Source data:
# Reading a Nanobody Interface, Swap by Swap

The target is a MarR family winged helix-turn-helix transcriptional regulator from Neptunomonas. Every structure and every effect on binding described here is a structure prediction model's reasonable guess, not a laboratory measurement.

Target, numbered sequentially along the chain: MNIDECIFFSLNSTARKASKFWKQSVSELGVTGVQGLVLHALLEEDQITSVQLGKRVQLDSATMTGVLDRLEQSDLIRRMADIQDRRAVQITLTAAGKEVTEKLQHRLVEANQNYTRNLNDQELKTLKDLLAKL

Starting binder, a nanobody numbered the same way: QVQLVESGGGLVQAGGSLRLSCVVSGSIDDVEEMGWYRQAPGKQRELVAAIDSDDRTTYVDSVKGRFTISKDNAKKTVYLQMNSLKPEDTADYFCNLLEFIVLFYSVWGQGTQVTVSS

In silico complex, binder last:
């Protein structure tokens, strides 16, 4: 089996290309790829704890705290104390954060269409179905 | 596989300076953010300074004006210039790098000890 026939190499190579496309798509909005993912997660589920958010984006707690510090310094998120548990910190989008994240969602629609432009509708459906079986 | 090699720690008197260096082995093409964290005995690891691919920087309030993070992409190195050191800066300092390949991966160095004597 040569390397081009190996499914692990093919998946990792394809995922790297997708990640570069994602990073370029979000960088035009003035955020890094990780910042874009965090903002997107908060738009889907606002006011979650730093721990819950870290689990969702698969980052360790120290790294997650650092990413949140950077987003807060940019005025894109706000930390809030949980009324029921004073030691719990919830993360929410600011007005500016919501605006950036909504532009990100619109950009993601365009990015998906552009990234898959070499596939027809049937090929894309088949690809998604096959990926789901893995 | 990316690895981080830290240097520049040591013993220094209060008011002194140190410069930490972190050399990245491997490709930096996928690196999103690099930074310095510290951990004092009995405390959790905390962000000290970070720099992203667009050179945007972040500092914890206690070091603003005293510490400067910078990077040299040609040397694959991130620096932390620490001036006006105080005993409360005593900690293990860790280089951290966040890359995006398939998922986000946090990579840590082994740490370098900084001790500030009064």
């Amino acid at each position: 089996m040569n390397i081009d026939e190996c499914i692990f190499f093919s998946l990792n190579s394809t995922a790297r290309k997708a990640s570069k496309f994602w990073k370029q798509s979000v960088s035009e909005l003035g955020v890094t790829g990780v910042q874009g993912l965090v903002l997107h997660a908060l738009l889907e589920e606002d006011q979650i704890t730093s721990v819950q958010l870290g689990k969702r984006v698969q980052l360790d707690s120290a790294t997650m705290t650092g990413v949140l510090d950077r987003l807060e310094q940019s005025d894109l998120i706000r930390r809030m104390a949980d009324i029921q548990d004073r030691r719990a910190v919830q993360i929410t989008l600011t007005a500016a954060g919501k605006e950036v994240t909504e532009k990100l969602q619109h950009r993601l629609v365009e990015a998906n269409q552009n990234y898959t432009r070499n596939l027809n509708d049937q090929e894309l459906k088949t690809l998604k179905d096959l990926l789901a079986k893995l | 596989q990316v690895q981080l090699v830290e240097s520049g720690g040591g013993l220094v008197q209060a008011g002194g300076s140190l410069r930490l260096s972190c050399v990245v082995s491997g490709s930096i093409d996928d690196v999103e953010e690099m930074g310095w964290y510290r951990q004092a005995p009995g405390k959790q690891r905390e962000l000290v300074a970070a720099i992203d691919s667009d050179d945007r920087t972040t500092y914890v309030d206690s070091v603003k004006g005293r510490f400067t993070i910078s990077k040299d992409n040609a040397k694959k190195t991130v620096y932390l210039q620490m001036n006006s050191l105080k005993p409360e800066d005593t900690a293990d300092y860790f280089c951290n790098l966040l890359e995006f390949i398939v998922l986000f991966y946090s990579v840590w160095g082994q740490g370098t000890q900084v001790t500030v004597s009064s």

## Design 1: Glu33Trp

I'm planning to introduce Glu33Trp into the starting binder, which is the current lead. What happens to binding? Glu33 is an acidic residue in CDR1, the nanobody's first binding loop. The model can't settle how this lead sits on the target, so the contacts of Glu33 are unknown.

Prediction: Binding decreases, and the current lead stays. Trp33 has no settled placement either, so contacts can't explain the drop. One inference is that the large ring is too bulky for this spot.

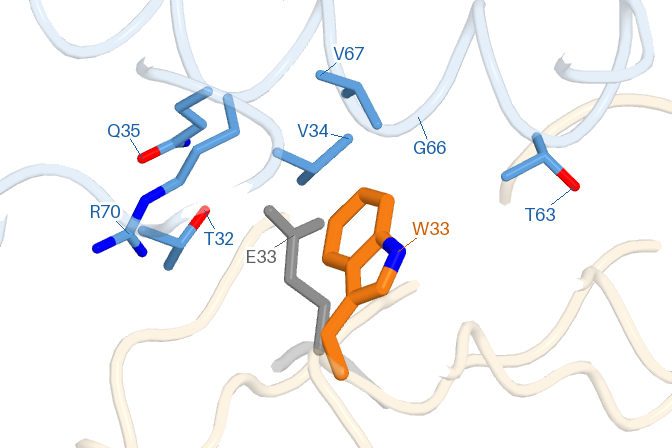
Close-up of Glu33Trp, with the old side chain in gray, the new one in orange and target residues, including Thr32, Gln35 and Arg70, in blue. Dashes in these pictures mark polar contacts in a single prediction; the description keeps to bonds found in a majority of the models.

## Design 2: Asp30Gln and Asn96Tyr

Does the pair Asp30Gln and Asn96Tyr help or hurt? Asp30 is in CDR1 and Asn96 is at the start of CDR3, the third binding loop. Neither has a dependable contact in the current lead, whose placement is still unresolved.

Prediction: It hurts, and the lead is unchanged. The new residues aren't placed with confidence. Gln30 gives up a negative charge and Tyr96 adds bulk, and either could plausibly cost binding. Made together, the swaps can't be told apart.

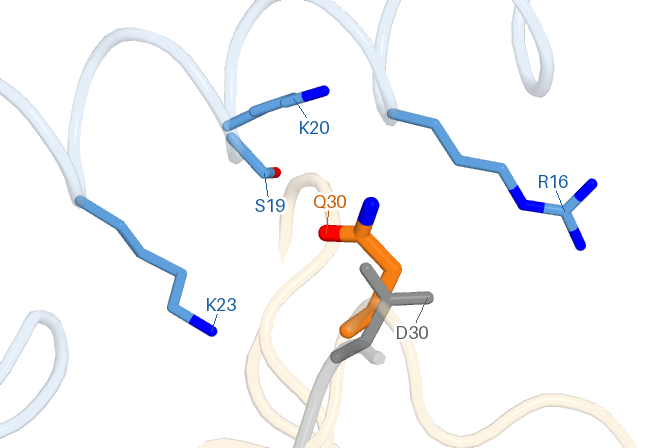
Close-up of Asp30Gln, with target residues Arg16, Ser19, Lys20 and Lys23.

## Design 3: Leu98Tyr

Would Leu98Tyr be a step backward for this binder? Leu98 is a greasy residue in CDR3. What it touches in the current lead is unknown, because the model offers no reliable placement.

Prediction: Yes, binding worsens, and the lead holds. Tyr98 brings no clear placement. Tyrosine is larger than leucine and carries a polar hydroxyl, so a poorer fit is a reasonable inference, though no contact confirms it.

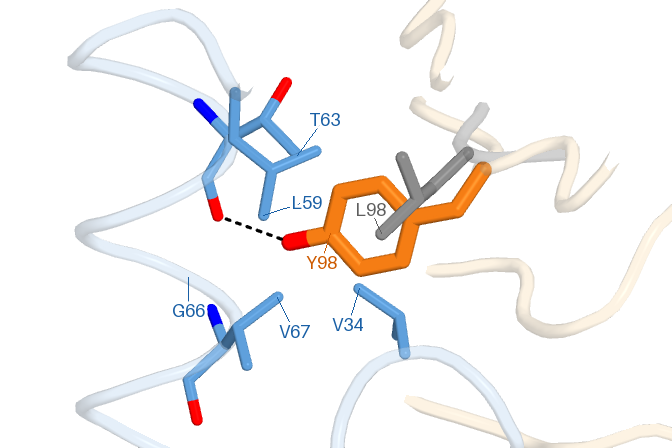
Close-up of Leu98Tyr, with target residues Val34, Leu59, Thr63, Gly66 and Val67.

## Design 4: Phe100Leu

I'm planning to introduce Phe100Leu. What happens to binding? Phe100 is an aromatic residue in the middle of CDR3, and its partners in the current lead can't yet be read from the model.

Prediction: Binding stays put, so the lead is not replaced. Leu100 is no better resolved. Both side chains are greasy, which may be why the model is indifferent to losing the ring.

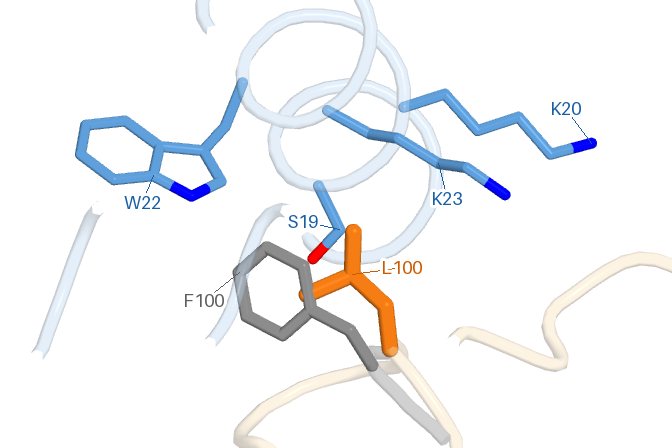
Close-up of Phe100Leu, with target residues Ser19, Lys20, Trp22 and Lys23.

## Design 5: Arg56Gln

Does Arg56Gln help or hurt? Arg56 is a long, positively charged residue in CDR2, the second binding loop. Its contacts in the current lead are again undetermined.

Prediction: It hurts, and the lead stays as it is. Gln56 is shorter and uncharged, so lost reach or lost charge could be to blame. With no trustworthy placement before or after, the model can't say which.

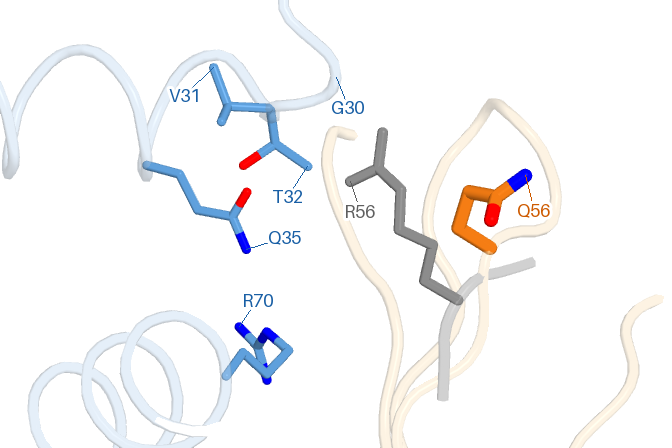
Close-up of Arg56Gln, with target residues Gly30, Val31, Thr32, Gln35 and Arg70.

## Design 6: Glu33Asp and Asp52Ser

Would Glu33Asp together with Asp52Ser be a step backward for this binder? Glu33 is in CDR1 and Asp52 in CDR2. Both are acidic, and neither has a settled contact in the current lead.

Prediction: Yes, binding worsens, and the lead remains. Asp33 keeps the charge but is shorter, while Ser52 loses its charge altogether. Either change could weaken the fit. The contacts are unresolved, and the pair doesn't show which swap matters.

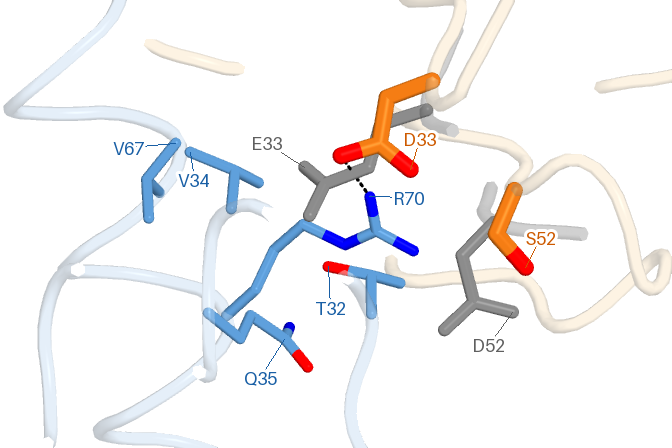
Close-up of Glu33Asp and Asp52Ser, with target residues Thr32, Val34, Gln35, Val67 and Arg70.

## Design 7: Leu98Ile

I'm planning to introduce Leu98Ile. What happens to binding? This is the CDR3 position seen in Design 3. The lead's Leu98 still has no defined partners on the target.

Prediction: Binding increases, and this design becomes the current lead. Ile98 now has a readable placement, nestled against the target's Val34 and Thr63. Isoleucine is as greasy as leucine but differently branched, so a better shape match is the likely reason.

What you will do:
All of the material goes into the answer exactly as it stands, except for the pictures.

Response:
# Reading a Nanobody Interface, Swap by Swap

The target is a MarR family winged helix-turn-helix transcriptional regulator from Neptunomonas. Every structure and every effect on binding described here is a structure prediction model's reasonable guess, not a laboratory measurement.

Target, numbered sequentially along the chain: MNIDECIFFSLNSTARKASKFWKQSVSELGVTGVQGLVLHALLEEDQITSVQLGKRVQLDSATMTGVLDRLEQSDLIRRMADIQDRRAVQITLTAAGKEVTEKLQHRLVEANQNYTRNLNDQELKTLKDLLAKL

Starting binder, a nanobody numbered the same way: QVQLVESGGGLVQAGGSLRLSCVVSGSIDDVEEMGWYRQAPGKQRELVAAIDSDDRTTYVDSVKGRFTISKDNAKKTVYLQMNSLKPEDTADYFCNLLEFIVLFYSVWGQGTQVTVSS

In silico complex, binder last:
């Protein structure tokens, strides 16, 4: 089996290309790829704890705290104390954060269409179905 | 596989300076953010300074004006210039790098000890 026939190499190579496309798509909005993912997660589920958010984006707690510090310094998120548990910190989008994240969602629609432009509708459906079986 | 090699720690008197260096082995093409964290005995690891691919920087309030993070992409190195050191800066300092390949991966160095004597 040569390397081009190996499914692990093919998946990792394809995922790297997708990640570069994602990073370029979000960088035009003035955020890094990780910042874009965090903002997107908060738009889907606002006011979650730093721990819950870290689990969702698969980052360790120290790294997650650092990413949140950077987003807060940019005025894109706000930390809030949980009324029921004073030691719990919830993360929410600011007005500016919501605006950036909504532009990100619109950009993601365009990015998906552009990234898959070499596939027809049937090929894309088949690809998604096959990926789901893995 | 990316690895981080830290240097520049040591013993220094209060008011002194140190410069930490972190050399990245491997490709930096996928690196999103690099930074310095510290951990004092009995405390959790905390962000000290970070720099992203667009050179945007972040500092914890206690070091603003005293510490400067910078990077040299040609040397694959991130620096932390620490001036006006105080005993409360005593900690293990860790280089951290966040890359995006398939998922986000946090990579840590082994740490370098900084001790500030009064």
């Amino acid at each position: 089996m040569n390397i081009d026939e190996c499914i692990f190499f093919s998946l990792n190579s394809t995922a790297r290309k997708a990640s570069k496309f994602w990073k370029q798509s979000v960088s035009e909005l003035g955020v890094t790829g990780v910042q874009g993912l965090v903002l997107h997660a908060l738009l889907e589920e606002d006011q979650i704890t730093s721990v819950q958010l870290g689990k969702r984006v698969q980052l360790d707690s120290a790294t997650m705290t650092g990413v949140l510090d950077r987003l807060e310094q940019s005025d894109l998120i706000r930390r809030m104390a949980d009324i029921q548990d004073r030691r719990a910190v919830q993360i929410t989008l600011t007005a500016a954060g919501k605006e950036v994240t909504e532009k990100l969602q619109h950009r993601l629609v365009e990015a998906n269409q552009n990234y898959t432009r070499n596939l027809n509708d049937q090929e894309l459906k088949t690809l998604k179905d096959l990926l789901a079986k893995l | 596989q990316v690895q981080l090699v830290e240097s520049g720690g040591g013993l220094v008197q209060a008011g002194g300076s140190l410069r930490l260096s972190c050399v990245v082995s491997g490709s930096i093409d996928d690196v999103e953010e690099m930074g310095w964290y510290r951990q004092a005995p009995g405390k959790q690891r905390e962000l000290v300074a970070a720099i992203d691919s667009d050179d945007r920087t972040t500092y914890v309030d206690s070091v603003k004006g005293r510490f400067t993070i910078s990077k040299d992409n040609a040397k694959k190195t991130v620096y932390l210039q620490m001036n006006s050191l105080k005993p409360e800066d005593t900690a293990d300092y860790f280089c951290n790098l966040l890359e995006f390949i398939v998922l986000f991966y946090s990579v840590w160095g082994q740490g370098t000890q900084v001790t500030v004597s009064s």

## Design 1: Glu33Trp

I'm planning to introduce Glu33Trp into the starting binder, which is the current lead. What happens to binding? Glu33 is an acidic residue in CDR1, the nanobody's first binding loop. The model can't settle how this lead sits on the target, so the contacts of Glu33 are unknown.

Prediction: Binding decreases, and the current lead stays. Trp33 has no settled placement either, so contacts can't explain the drop. One inference is that the large ring is too bulky for this spot.

Close-up of Glu33Trp, with the old side chain in gray, the new one in orange and target residues, including Thr32, Gln35 and Arg70, in blue. Dashes in these pictures mark polar contacts in a single prediction; the description keeps to bonds found in a majority of the models.

## Design 2: Asp30Gln and Asn96Tyr

Does the pair Asp30Gln and Asn96Tyr help or hurt? Asp30 is in CDR1 and Asn96 is at the start of CDR3, the third binding loop. Neither has a dependable contact in the current lead, whose placement is still unresolved.

Prediction: It hurts, and the lead is unchanged. The new residues aren't placed with confidence. Gln30 gives up a negative charge and Tyr96 adds bulk, and either could plausibly cost binding. Made together, the swaps can't be told apart.

Close-up of Asp30Gln, with target residues Arg16, Ser19, Lys20 and Lys23.

## Design 3: Leu98Tyr

Would Leu98Tyr be a step backward for this binder? Leu98 is a greasy residue in CDR3. What it touches in the current lead is unknown, because the model offers no reliable placement.

Prediction: Yes, binding worsens, and the lead holds. Tyr98 brings no clear placement. Tyrosine is larger than leucine and carries a polar hydroxyl, so a poorer fit is a reasonable inference, though no contact confirms it.

Close-up of Leu98Tyr, with target residues Val34, Leu59, Thr63, Gly66 and Val67.

## Design 4: Phe100Leu

I'm planning to introduce Phe100Leu. What happens to binding? Phe100 is an aromatic residue in the middle of CDR3, and its partners in the current lead can't yet be read from the model.

Prediction: Binding stays put, so the lead is not replaced. Leu100 is no better resolved. Both side chains are greasy, which may be why the model is indifferent to losing the ring.

Close-up of Phe100Leu, with target residues Ser19, Lys20, Trp22 and Lys23.

## Design 5: Arg56Gln

Does Arg56Gln help or hurt? Arg56 is a long, positively charged residue in CDR2, the second binding loop. Its contacts in the current lead are again undetermined.

Prediction: It hurts, and the lead stays as it is. Gln56 is shorter and uncharged, so lost reach or lost charge could be to blame. With no trustworthy placement before or after, the model can't say which.

Close-up of Arg56Gln, with target residues Gly30, Val31, Thr32, Gln35 and Arg70.

## Design 6: Glu33Asp and Asp52Ser

Would Glu33Asp together with Asp52Ser be a step backward for this binder? Glu33 is in CDR1 and Asp52 in CDR2. Both are acidic, and neither has a settled contact in the current lead.

Prediction: Yes, binding worsens, and the lead remains. Asp33 keeps the charge but is shorter, while Ser52 loses its charge altogether. Either change could weaken the fit. The contacts are unresolved, and the pair doesn't show which swap matters.

Close-up of Glu33Asp and Asp52Ser, with target residues Thr32, Val34, Gln35, Val67 and Arg70.

## Design 7: Leu98Ile

I'm planning to introduce Leu98Ile. What happens to binding? This is the CDR3 position seen in Design 3. The lead's Leu98 still has no defined partners on the target.

Prediction: Binding increases, and this design becomes the current lead. Ile98 now has a readable placement, nestled against the target's Val34 and Thr63. Isoleucine is as greasy as leucine but differently branched, so a better shape match is the likely reason.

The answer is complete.